1 mole of aluminum weighs 26.98 grams. Therefore, we can calculate the moles of aluminum present in 3.12 metric tons of scrap aluminum as follows:
3.12 metric tons * 1000 kg/ton * 1000 g/kg / 26.98 g/mole = 115,897.28 moles of aluminum
Since the stoichiometry of the reaction is 2 moles of aluminum to 1 mole of alum, we can divide the moles of aluminum by 2 to get the moles of alum:
115,897.28 moles of aluminum / 2 = 57,948.64 moles of alum
Now, to convert the moles of alum to metric tons, we calculate the molar mass of alum:
KAl(SO4)2·12H2O:
- Potassium (K) atomic mass = 39.10 g/mol
- Aluminum (Al) atomic mass = 26.98 g/mol
- Sulfur (S) atomic mass = 32.07 g/mol
- Oxygen (O) atomic mass = 16.00 g/mol (12 O atoms in the formula)
- Hydrogen (H) atomic mass = 1.008 g/mol (24 H atoms in the formula)

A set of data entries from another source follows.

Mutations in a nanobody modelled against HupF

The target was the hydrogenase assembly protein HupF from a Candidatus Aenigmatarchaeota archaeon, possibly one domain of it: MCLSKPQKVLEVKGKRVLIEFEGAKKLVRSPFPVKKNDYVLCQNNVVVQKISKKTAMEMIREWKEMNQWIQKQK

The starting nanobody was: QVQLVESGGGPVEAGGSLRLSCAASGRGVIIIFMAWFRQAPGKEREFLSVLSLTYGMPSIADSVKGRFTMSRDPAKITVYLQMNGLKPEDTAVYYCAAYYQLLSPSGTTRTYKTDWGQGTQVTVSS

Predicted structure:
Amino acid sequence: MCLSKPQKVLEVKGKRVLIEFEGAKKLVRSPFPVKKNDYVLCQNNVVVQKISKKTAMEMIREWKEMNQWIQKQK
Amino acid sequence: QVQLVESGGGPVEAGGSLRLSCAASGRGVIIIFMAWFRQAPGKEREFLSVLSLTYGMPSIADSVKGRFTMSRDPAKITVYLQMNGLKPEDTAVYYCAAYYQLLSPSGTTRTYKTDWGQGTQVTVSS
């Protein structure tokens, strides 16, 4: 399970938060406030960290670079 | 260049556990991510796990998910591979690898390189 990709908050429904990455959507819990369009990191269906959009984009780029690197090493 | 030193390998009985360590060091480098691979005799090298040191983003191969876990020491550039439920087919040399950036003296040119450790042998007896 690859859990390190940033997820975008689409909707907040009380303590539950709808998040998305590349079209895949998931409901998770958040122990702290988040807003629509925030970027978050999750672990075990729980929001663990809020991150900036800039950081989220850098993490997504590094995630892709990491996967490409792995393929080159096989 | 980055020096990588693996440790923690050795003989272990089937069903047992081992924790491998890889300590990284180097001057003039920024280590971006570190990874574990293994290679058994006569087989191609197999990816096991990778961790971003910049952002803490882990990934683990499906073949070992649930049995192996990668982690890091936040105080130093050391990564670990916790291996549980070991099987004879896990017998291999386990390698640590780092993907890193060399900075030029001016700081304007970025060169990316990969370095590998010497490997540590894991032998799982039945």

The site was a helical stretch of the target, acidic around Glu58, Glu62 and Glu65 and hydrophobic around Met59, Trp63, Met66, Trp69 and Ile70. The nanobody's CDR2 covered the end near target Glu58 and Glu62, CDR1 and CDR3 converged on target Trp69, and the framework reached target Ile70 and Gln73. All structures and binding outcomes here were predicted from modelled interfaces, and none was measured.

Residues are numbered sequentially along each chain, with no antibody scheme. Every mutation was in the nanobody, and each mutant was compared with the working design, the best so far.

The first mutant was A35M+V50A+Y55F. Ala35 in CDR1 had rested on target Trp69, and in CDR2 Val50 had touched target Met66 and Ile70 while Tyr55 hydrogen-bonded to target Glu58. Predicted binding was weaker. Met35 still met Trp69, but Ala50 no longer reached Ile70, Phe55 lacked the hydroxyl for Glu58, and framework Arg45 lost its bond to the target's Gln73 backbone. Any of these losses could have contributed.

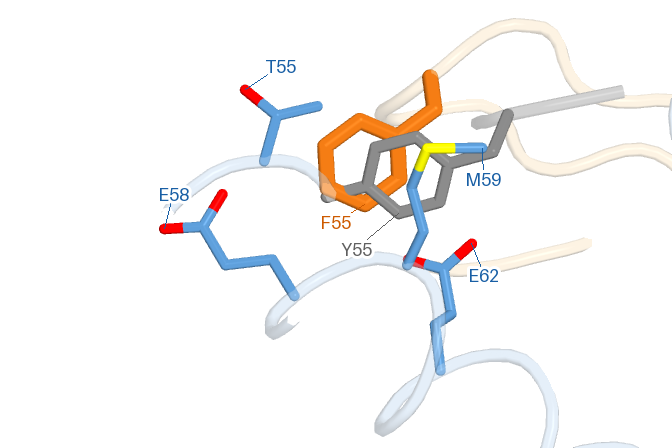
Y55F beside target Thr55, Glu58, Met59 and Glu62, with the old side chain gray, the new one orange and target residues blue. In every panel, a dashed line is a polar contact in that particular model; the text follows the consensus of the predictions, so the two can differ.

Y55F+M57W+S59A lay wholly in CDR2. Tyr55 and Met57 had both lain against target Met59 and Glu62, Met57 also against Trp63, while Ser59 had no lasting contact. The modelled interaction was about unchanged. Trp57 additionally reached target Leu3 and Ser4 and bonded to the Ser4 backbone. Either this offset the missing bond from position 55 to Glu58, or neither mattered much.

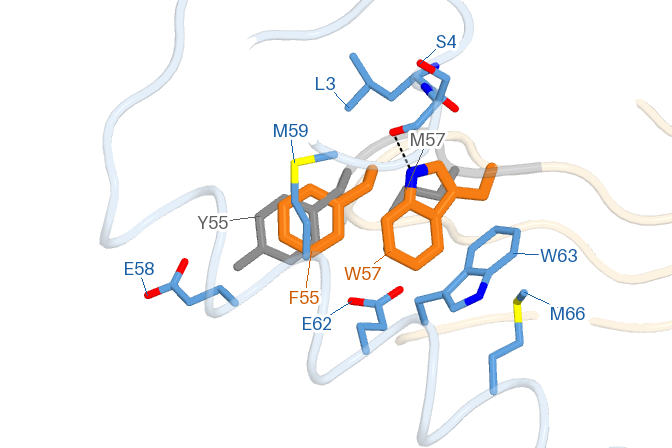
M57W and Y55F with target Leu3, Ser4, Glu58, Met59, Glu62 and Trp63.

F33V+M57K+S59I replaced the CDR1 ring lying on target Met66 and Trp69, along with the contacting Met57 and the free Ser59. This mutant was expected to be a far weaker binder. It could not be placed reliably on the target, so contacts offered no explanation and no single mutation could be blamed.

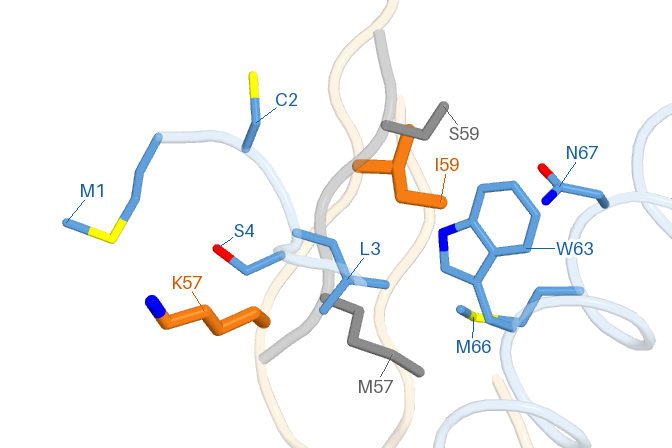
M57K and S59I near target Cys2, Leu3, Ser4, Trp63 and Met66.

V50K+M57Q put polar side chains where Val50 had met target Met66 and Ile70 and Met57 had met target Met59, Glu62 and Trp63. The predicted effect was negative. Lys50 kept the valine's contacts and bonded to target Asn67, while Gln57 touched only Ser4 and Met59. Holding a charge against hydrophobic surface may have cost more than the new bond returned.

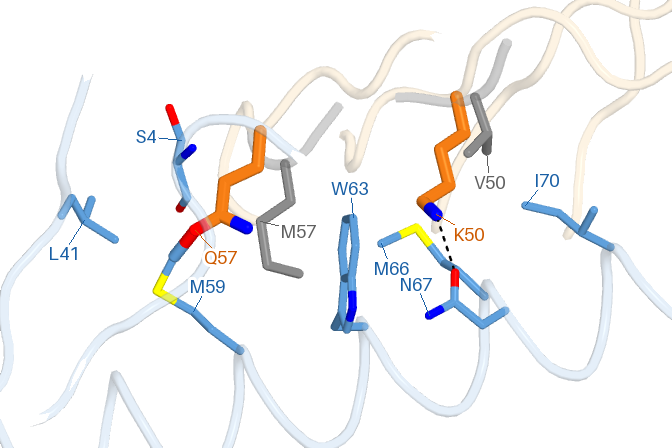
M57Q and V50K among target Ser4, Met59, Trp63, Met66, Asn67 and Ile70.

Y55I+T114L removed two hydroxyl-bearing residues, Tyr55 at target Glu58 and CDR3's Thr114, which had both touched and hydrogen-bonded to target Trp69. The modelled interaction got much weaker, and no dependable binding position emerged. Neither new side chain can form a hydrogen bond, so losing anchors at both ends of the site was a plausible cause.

Total molar mass = (39.10 g/mol) + (26.98 g/mol) + 2(32.07 g/mol) + 12(16.00 g/mol) + 12(1.008 g/mol) = 474.4 g/mol
Now, we convert moles to metric tons:
57,948.64 moles of alum * (474.4 g/mol) / (1000 kg/ton) / 1000 = 27.50 metric tons of alum
Therefore, the maximum amount of alum that can be prepared from 3.12 metric tons of scrap aluminum is 27.50 metric tons.